Die engel zou er spijt van krijgen, dat verzeker ik je.'
'Dat geloof ik onmiddellijk, Herr Stabsfeldwebel,' meende Stever te moeten zeggen.
"De Verrader" wond zich zo op dat hij woedend werd.
'Engel of niet, als iemand hier binnenkomt zonder schriftelijke toestemming van het gerecht zou hij met mij te doen krijgen. Ik ben voor orde en discipline. Met die janboel in het paradijs heb ik niets te maken. Obergefreiter, nu knielen ze allebei neer. Jezus mina, wat een toestand!'
Hij schonk Stever drie seconden gelegenheid om te kijken. Die kraaide van plezier. Wat een vertoning werd daar opgevoerd! Zo iets zag je niet vaak.
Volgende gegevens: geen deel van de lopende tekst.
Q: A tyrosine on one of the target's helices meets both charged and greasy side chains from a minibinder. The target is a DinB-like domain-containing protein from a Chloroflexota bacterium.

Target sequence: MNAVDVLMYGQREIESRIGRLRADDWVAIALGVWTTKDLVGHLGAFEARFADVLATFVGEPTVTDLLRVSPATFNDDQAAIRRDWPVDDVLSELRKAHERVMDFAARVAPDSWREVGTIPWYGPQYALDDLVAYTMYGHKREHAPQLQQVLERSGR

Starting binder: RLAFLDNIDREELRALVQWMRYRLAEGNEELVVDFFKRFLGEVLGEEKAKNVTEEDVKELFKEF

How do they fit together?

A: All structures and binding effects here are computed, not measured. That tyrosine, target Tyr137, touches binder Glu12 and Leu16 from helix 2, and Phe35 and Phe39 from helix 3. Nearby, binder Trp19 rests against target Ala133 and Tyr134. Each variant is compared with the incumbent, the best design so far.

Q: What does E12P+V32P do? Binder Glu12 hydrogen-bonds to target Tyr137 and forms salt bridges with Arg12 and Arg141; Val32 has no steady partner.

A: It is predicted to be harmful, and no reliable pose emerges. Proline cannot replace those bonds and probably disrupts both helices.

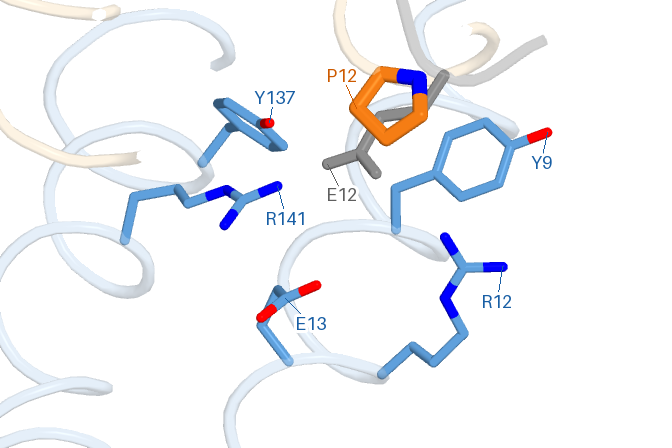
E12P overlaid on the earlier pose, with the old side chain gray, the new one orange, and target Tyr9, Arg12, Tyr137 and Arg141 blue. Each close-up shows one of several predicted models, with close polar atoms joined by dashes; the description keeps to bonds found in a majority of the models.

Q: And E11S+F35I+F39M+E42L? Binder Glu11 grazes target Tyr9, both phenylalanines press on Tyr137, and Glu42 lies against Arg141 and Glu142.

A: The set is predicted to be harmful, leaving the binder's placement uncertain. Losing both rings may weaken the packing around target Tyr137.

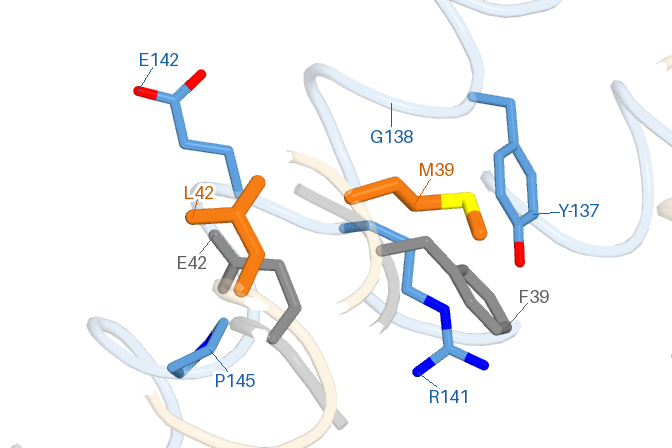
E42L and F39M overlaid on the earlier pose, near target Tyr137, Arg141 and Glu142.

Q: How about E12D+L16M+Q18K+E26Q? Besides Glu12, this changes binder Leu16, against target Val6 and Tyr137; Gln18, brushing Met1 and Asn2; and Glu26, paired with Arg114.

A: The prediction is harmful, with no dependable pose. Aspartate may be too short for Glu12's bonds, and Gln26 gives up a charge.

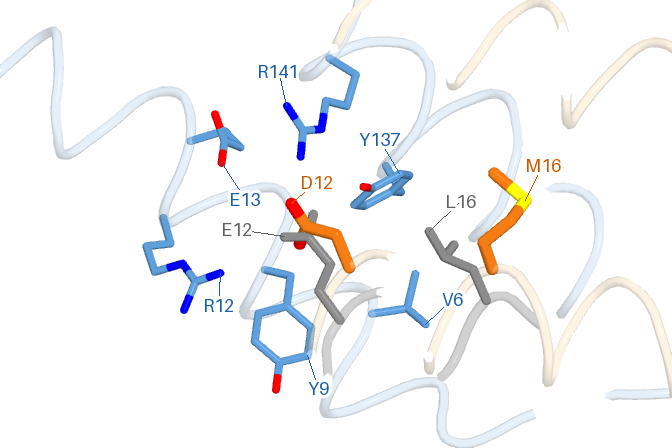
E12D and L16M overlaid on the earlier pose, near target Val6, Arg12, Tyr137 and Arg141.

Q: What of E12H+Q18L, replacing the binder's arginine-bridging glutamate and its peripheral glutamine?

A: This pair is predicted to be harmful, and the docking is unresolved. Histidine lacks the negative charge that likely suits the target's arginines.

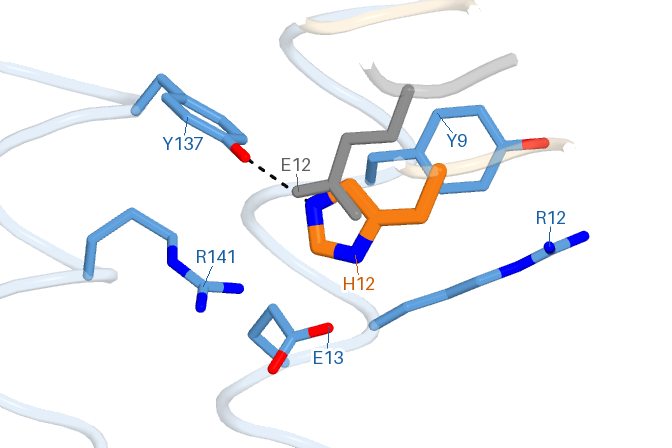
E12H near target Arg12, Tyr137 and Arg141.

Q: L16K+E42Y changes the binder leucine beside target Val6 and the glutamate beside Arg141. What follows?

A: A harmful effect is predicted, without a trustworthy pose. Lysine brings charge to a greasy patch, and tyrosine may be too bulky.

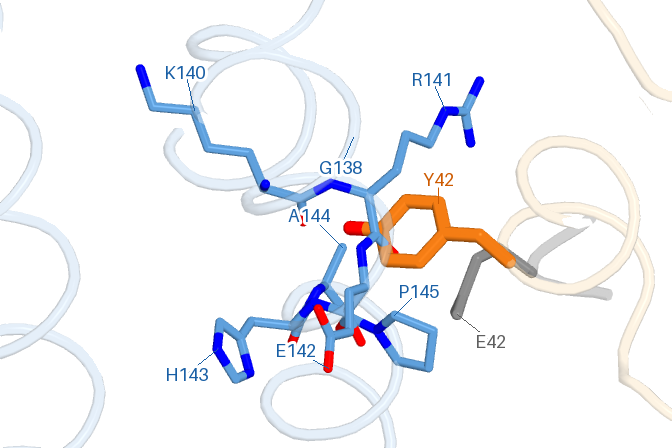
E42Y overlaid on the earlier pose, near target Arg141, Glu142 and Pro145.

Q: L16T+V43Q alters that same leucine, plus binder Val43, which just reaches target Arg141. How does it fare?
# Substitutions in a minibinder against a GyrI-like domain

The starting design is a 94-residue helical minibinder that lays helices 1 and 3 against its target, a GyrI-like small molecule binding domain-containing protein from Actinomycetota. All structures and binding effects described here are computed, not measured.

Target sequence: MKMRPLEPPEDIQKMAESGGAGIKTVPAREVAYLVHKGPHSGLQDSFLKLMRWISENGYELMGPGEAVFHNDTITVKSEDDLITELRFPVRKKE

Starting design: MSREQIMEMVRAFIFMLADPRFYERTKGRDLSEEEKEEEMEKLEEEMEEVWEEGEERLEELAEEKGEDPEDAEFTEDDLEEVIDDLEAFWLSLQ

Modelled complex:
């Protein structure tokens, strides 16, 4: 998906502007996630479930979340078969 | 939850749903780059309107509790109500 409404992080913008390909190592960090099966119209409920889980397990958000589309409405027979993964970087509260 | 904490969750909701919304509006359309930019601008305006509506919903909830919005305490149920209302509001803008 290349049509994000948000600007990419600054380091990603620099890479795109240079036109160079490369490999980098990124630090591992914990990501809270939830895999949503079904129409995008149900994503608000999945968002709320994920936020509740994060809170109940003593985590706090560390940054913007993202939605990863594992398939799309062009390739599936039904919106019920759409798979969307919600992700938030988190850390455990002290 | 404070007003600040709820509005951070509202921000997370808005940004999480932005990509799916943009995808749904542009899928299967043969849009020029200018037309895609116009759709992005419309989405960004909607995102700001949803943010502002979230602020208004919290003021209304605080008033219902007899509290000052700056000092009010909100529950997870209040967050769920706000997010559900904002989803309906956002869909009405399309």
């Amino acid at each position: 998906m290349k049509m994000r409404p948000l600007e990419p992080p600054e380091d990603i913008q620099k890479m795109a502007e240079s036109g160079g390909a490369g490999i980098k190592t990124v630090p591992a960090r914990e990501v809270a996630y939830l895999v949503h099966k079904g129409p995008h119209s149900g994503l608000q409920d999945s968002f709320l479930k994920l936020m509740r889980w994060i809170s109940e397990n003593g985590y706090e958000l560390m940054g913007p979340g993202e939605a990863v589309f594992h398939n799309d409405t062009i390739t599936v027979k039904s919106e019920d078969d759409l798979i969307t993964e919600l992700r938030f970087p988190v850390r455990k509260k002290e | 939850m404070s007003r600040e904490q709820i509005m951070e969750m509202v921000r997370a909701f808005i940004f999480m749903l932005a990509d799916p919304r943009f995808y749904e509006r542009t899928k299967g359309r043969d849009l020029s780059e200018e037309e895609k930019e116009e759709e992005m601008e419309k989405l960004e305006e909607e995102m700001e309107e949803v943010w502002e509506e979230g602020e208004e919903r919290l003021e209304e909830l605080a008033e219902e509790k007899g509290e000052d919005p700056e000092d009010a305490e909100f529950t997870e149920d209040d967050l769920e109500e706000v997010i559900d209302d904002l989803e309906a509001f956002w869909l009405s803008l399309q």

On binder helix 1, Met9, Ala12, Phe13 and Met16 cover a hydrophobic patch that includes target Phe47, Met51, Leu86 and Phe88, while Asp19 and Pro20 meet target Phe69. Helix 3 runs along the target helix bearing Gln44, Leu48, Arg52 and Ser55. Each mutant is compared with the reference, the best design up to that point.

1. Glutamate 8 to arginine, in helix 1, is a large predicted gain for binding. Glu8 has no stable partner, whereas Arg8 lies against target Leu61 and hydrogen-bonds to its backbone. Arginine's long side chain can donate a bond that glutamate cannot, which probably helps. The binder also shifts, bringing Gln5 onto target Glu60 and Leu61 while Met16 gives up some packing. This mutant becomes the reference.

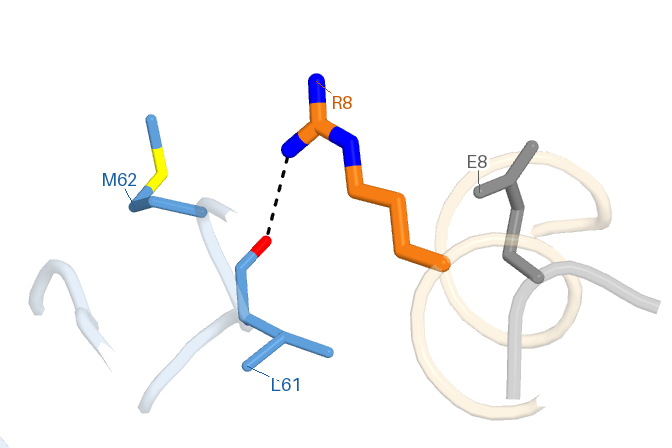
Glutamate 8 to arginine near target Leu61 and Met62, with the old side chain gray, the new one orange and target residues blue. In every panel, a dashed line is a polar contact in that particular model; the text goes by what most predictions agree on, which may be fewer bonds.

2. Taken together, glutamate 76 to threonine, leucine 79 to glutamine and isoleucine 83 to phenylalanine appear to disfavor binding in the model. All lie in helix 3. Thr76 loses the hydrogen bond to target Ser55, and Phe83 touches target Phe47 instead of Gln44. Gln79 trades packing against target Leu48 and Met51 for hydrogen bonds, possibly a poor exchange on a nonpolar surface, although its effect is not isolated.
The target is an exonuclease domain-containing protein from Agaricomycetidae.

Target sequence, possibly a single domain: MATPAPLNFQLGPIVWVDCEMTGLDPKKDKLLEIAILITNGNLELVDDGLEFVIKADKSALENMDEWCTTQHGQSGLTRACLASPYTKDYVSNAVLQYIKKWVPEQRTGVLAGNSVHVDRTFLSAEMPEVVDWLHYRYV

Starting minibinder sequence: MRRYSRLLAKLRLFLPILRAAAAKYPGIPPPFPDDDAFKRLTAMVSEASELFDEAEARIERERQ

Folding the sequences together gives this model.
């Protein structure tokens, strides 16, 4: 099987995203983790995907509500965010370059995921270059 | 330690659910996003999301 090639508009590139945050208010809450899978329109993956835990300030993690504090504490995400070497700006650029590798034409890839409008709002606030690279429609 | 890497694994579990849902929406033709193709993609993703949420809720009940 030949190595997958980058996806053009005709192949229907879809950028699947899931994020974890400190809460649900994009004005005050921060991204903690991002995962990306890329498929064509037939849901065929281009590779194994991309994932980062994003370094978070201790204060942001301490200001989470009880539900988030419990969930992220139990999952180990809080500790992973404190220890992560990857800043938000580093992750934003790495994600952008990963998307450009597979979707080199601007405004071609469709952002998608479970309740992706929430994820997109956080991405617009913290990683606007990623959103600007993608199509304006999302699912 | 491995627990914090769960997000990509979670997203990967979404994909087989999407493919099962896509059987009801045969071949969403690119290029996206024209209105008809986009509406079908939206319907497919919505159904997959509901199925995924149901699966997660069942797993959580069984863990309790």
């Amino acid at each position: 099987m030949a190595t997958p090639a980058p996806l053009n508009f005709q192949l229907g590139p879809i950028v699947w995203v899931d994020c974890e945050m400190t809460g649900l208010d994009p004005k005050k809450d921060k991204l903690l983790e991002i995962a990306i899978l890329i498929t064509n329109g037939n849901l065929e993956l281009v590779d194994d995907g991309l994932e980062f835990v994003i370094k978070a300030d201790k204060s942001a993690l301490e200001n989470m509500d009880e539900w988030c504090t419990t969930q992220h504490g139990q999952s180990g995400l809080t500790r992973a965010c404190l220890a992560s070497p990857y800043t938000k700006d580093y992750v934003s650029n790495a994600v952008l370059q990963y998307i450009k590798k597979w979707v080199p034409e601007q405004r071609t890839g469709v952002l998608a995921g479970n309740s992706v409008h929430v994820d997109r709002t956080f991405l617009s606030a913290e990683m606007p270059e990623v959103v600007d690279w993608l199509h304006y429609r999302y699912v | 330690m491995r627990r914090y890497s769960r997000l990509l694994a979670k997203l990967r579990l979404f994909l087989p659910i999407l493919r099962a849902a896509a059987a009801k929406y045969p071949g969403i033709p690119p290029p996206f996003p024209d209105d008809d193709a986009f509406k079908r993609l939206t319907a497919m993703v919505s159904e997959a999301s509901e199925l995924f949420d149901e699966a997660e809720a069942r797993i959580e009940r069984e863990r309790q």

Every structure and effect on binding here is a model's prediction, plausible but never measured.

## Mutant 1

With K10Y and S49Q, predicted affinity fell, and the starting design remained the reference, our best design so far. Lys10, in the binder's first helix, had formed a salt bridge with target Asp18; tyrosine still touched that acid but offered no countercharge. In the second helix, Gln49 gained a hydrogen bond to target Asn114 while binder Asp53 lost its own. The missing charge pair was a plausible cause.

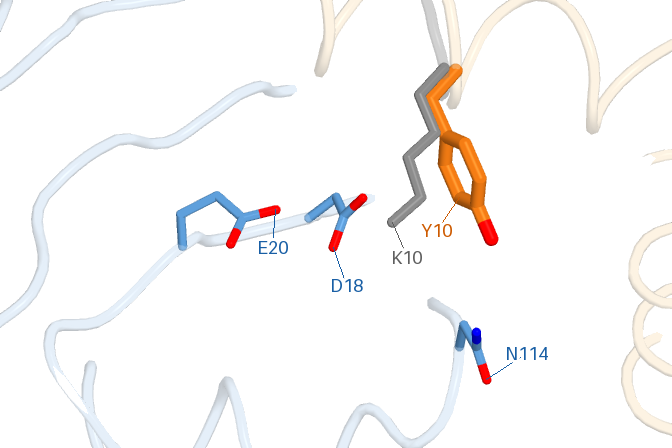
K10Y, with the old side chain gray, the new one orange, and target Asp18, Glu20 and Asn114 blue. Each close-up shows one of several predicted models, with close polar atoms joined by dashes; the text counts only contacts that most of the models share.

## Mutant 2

"De Verrader" duwde hem meedogenloos weg om zelf weer van het schouwspel te genieten.
'Zo, dat hebben we gehad. Nu zitten ze samen op het bed en ze houden elkaars hand vast. De ouwe jankt. Mooie helden.'
'Wat heeft die nu te janken, die hemelbestormer?' vroeg Stever. 'Ze slaan hem toch zijn kop niet af?'
"De Verrader" haalde zijn schouders op. Hij wist niet precies wat hij moest antwoorden, maar nadat hij even had nagedacht kwam hij tot de voor de hand liggende conclusie dat je als zielenherder moest tonen dat je het je aantrok als je een ter dood veroordeelde bijstond in zijn laatste ogenblikken.